**Entries provided**

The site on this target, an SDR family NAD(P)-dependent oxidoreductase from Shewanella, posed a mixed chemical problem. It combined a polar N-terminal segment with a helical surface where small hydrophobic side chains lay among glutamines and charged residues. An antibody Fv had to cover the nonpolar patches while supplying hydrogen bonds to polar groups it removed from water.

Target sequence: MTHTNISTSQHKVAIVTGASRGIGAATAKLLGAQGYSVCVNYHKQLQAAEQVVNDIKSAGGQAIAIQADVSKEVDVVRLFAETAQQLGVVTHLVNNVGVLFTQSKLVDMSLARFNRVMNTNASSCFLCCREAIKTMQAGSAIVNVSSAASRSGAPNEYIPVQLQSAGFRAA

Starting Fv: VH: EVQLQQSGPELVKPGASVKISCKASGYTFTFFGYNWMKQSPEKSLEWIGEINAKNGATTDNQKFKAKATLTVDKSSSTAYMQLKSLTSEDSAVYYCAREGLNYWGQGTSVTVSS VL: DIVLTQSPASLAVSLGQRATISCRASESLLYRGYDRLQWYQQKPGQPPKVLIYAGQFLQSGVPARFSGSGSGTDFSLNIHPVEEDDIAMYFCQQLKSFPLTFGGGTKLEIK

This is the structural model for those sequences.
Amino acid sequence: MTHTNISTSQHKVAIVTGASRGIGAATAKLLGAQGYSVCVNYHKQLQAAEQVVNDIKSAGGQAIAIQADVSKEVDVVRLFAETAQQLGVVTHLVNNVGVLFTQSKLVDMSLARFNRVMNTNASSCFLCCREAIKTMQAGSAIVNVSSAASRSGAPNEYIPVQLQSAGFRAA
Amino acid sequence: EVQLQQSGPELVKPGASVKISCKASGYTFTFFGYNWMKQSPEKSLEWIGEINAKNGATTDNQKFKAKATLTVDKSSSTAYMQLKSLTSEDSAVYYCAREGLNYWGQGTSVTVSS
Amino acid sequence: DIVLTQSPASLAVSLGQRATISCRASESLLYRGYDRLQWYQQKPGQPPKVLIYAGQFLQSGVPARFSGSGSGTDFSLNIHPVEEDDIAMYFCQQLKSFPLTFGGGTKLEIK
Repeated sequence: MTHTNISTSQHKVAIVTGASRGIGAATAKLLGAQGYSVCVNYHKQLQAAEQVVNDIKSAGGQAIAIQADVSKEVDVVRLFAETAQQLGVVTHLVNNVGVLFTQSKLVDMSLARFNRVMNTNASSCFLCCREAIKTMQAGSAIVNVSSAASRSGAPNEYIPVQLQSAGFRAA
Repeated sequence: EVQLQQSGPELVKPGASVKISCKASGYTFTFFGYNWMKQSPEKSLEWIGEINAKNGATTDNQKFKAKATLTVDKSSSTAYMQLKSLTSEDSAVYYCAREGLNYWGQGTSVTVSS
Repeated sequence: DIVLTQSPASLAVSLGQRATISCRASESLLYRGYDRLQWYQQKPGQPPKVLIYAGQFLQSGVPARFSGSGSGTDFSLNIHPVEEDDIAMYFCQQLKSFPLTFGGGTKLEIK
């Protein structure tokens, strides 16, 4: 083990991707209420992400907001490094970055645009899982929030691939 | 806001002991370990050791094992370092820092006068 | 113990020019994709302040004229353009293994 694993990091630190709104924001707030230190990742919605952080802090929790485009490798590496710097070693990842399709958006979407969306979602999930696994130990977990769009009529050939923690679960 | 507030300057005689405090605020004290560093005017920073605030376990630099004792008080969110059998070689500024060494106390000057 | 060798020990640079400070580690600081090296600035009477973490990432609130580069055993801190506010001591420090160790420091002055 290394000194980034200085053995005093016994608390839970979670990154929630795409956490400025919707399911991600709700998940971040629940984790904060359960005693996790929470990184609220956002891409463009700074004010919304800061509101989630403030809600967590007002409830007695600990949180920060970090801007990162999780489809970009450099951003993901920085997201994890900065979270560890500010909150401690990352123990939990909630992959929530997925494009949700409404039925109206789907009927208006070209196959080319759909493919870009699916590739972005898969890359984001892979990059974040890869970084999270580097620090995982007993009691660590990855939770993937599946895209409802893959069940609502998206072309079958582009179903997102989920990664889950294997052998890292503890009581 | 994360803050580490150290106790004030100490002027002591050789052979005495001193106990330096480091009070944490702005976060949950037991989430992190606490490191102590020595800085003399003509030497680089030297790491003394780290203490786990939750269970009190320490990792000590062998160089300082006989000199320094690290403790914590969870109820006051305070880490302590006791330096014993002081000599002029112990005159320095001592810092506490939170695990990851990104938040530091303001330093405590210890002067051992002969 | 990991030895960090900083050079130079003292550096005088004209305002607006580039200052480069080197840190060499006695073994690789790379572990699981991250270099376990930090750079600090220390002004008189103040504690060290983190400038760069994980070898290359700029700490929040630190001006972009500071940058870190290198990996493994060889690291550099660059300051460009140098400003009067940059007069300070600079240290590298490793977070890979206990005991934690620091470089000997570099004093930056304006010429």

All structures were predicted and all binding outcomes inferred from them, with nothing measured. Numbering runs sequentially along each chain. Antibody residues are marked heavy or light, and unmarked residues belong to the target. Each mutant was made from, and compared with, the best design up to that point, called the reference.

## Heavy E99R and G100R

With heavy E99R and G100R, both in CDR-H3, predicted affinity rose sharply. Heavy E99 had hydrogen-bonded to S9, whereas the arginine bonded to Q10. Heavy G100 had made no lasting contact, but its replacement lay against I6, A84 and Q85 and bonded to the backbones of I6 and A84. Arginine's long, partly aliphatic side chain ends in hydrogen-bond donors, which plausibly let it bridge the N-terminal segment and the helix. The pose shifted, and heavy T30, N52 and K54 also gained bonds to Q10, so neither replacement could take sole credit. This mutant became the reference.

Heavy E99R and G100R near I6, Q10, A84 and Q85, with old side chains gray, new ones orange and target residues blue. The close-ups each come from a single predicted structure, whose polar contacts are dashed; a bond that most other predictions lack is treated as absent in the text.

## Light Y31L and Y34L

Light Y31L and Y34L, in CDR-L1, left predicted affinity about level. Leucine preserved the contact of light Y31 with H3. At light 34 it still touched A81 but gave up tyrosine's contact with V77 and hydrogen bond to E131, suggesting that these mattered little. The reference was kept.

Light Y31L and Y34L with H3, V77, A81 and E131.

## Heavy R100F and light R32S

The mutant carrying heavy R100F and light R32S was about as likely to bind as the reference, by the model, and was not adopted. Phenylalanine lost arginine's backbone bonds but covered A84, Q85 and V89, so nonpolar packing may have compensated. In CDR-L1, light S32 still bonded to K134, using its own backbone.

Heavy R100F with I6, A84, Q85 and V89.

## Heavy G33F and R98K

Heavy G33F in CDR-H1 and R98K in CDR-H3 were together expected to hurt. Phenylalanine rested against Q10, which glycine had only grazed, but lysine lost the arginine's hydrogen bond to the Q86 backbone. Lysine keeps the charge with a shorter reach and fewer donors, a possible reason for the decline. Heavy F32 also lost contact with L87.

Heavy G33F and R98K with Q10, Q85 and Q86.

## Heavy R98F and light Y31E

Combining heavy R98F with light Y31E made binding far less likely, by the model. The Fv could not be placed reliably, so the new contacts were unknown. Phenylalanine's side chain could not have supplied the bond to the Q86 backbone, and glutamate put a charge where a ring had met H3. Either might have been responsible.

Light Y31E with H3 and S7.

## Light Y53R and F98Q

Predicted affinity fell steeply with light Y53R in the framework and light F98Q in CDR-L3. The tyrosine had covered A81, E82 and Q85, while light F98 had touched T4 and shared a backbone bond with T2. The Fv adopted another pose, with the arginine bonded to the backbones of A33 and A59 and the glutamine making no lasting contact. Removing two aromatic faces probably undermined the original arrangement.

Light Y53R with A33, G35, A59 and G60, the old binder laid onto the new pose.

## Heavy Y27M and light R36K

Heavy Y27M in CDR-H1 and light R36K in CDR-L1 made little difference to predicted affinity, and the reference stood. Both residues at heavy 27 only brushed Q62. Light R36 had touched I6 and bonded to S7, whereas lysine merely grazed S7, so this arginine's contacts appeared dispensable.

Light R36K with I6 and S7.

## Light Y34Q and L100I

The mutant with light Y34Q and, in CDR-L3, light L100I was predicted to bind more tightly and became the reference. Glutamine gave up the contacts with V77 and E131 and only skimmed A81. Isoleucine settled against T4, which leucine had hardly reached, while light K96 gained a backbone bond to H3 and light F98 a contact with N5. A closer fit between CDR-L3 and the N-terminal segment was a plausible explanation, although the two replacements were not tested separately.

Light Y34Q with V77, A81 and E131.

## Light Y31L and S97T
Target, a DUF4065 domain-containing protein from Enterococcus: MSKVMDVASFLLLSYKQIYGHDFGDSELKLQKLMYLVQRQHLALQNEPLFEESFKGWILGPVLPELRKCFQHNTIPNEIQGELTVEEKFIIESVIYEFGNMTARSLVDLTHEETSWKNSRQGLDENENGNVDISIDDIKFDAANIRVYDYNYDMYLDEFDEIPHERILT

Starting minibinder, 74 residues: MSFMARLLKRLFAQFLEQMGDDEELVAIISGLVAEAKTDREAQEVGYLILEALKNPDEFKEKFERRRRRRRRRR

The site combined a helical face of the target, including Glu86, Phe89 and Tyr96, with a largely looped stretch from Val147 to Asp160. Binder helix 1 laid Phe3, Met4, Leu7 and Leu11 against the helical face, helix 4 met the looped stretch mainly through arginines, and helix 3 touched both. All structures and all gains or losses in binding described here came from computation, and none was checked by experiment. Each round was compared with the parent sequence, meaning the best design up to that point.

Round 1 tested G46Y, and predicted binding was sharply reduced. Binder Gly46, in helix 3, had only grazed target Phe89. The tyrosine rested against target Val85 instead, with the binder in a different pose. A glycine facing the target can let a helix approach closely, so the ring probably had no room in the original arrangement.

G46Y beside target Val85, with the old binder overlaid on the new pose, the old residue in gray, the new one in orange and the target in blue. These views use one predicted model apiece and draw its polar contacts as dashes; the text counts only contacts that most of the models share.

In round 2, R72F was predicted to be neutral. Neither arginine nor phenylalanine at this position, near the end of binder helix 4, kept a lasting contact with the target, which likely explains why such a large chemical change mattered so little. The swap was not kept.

**Problem details**
Lines after the one containing "This is the" are not part of the task. Output the entries exactly from their first line through that one.

**Answer space**
The site on this target, an SDR family NAD(P)-dependent oxidoreductase from Shewanella, posed a mixed chemical problem. It combined a polar N-terminal segment with a helical surface where small hydrophobic side chains lay among glutamines and charged residues. An antibody Fv had to cover the nonpolar patches while supplying hydrogen bonds to polar groups it removed from water.

Target sequence: MTHTNISTSQHKVAIVTGASRGIGAATAKLLGAQGYSVCVNYHKQLQAAEQVVNDIKSAGGQAIAIQADVSKEVDVVRLFAETAQQLGVVTHLVNNVGVLFTQSKLVDMSLARFNRVMNTNASSCFLCCREAIKTMQAGSAIVNVSSAASRSGAPNEYIPVQLQSAGFRAA

Starting Fv: VH: EVQLQQSGPELVKPGASVKISCKASGYTFTFFGYNWMKQSPEKSLEWIGEINAKNGATTDNQKFKAKATLTVDKSSSTAYMQLKSLTSEDSAVYYCAREGLNYWGQGTSVTVSS VL: DIVLTQSPASLAVSLGQRATISCRASESLLYRGYDRLQWYQQKPGQPPKVLIYAGQFLQSGVPARFSGSGSGTDFSLNIHPVEEDDIAMYFCQQLKSFPLTFGGGTKLEIK

This is the structural model for those sequences.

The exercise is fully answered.